Голова Аны Мартинес высовывается из-за плексигласа, отделяющего ее место на ресепшен. Ее волосы цвета ржавчины безжизненно свисают на кардиган горчичного цвета, а очки сползли на кончик длинного тонкого носа. Звонит телефон, и у нее больше не остается времени, чтобы язвить на его счет.
59
Давай (пер.
Он бросает ей на стол контракт с зубным врачом и идет дальше в помещения бюро Хайдеггера, где галогеновые лампы на потолке распространяют мертвый свет.
С верхнего, семнадцатого этажа здания вид на город должен быть потрясающим, достойным лексикона эксклюзивного маклера или брошюры для туристов. Но здесь, внизу, из окон виден только асфальт, машины и потрепанные магазинчики на улицах Las Avenidas и Calle General Riera.
В офисе холодно, всего девятнадцать градусов, каждый день, круглый год. Шеф, он же и владелец, не экономит на кондиционерах, считает, что мозги лучше работают, когда человек мерзнет. Дилан Вильсон, бывший солдат Особой воздушной службы САС и агент МИ5. В свои шестьдесят лет он намного лучше натренирован, чем большинство двадцатилетних. В начале своей карьеры он проработал три года на Свальбарде. «Я познал самого себя в этом холоде», – обычно говорит он, а еще: «Там я возненавидел темноту».
Тим сильно сомневается в правдивости рассказов Вильсона об опыте его работы как в спецподразделении САС, так и в контрразведке МИ5. У него такое ощущение, что Дилан Вильсон совершенно не тот, за кого себя выдает. Что его служба в элитных частях и разведке – чистая ложь, но Тим подыгрывает ему в этом вранье.
Вильсон появляется из своего кабинета, выходящего окнами во двор, единственной комнаты, где не вянут уши от грохота машин с авеню.
– Мистер Бланк. Чему обязаны такой честью? – с иронией произносит он.
– Я проспал.
Дилан Вильсон – бритоголовый качок с плечами такой ширины, что ни один портной не в состоянии сшить костюм, который сидел бы на нем хоть мало-мальски пристойно. Он давно это понял, и поэтому ходит в свитерах из тонкого кашемира высшего качества, независимо от температуры и времени года. Ему хочется одеваться в свободно-элегантном стиле, выглядеть человеком светским, бесстрашным, но Тим видит его насквозь. На самом деле Вильсон постоянно настороже, как интернатский ребенок, как продавец шин, который все время боится, что кто-нибудь стащит его резину.

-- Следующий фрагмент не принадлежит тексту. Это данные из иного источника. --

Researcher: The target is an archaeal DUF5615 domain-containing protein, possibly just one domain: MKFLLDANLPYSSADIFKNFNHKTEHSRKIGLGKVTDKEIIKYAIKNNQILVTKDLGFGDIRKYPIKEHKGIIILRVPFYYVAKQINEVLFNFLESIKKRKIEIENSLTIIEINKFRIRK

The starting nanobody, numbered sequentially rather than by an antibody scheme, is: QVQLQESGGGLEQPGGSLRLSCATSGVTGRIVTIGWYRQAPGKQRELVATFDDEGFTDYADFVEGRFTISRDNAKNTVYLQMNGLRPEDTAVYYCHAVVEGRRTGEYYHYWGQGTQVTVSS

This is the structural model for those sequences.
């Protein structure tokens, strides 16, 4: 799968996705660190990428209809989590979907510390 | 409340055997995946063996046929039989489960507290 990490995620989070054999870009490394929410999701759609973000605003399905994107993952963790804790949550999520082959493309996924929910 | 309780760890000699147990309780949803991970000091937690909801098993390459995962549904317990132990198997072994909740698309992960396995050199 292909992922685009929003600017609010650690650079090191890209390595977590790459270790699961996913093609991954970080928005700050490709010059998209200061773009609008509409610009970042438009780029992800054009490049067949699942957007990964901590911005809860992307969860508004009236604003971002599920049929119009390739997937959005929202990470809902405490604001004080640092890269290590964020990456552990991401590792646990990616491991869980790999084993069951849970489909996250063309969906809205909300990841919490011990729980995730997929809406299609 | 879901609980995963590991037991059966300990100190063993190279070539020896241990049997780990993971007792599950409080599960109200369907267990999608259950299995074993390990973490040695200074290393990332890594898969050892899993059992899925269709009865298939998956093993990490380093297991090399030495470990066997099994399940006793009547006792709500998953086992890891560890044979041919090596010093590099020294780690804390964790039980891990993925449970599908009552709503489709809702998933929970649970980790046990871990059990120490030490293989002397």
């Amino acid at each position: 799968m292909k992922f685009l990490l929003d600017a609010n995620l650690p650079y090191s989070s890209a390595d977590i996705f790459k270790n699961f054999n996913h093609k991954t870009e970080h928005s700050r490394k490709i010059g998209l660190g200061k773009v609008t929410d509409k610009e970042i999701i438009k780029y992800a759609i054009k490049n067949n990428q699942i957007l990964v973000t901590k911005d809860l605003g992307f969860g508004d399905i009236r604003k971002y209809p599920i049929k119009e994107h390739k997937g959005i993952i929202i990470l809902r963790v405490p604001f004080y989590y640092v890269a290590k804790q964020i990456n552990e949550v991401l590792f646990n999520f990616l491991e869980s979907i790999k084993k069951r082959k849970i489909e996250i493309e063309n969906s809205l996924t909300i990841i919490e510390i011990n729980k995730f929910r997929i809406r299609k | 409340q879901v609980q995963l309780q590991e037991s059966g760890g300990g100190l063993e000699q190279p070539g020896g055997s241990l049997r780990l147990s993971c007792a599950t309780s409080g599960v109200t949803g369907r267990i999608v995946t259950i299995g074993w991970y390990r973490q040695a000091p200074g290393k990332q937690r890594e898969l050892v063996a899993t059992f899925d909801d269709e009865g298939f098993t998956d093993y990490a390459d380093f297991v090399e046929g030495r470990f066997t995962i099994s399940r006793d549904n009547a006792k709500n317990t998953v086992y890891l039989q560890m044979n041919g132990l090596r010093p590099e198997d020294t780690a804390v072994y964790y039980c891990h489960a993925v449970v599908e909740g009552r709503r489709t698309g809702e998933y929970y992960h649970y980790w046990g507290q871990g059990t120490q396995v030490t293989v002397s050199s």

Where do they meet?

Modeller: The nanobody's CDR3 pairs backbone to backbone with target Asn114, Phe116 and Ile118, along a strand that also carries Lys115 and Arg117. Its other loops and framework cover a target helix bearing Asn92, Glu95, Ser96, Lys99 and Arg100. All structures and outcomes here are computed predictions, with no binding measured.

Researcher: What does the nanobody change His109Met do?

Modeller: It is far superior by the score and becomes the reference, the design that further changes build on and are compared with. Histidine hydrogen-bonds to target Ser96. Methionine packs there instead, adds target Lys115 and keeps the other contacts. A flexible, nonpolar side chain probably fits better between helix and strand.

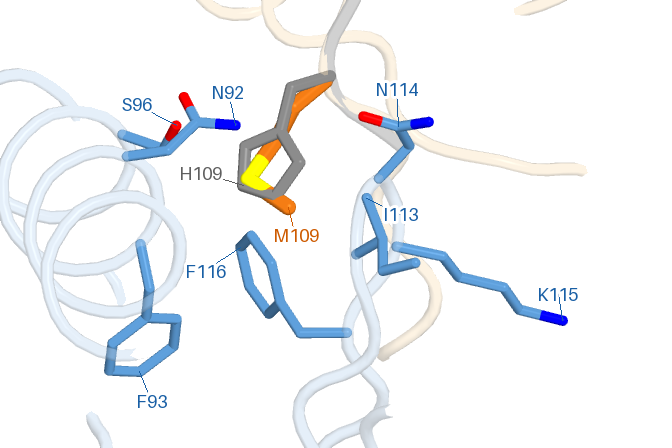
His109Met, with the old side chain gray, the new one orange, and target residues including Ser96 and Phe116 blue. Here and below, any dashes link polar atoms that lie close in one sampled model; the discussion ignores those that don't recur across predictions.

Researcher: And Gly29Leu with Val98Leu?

– Ты был вчера на открытии? – спрашивает он Тима.
– Я раздал как минимум сотню визиток.
Вильсон снова исчезает в своем кабинете.
– У меня через десять минут, – говорит он, захлопывая дверь.
Тим идет к большой комнате, где сидят Симона, Хавьер и Хайнрих. Серые стены из гипса отделяют это помещение от конференц-зала, на одной из стен висит вставленный в раму плакат. Увеличенное фото одной из бухт Мальорки. Вода между скалами доведена фотошопом до такого нюанса бирюзы, который существует только в цифровом мире, а рыбки не отбрасывают теней на песчаное дно.
Симона поднимает голову. Приветственно кивает. Такой могла бы стать Эмма в двадцать пять лет. Четкая линия подбородка, нос чуть коротковат, что создает более широкое расстояние до верхней губы. Светлые волосы спадают на ключицы, которые заметно выпирают под кожей.
Симона – хороший друг. Он помогал ей, привинчивал полки в квартире, повесил тяжелый шкафчик в ванной, а она наладила ему интернет и вай-фай.
Она запахивает худи, хочет, кажется, что-то сказать, но возвращается к своим занятиям.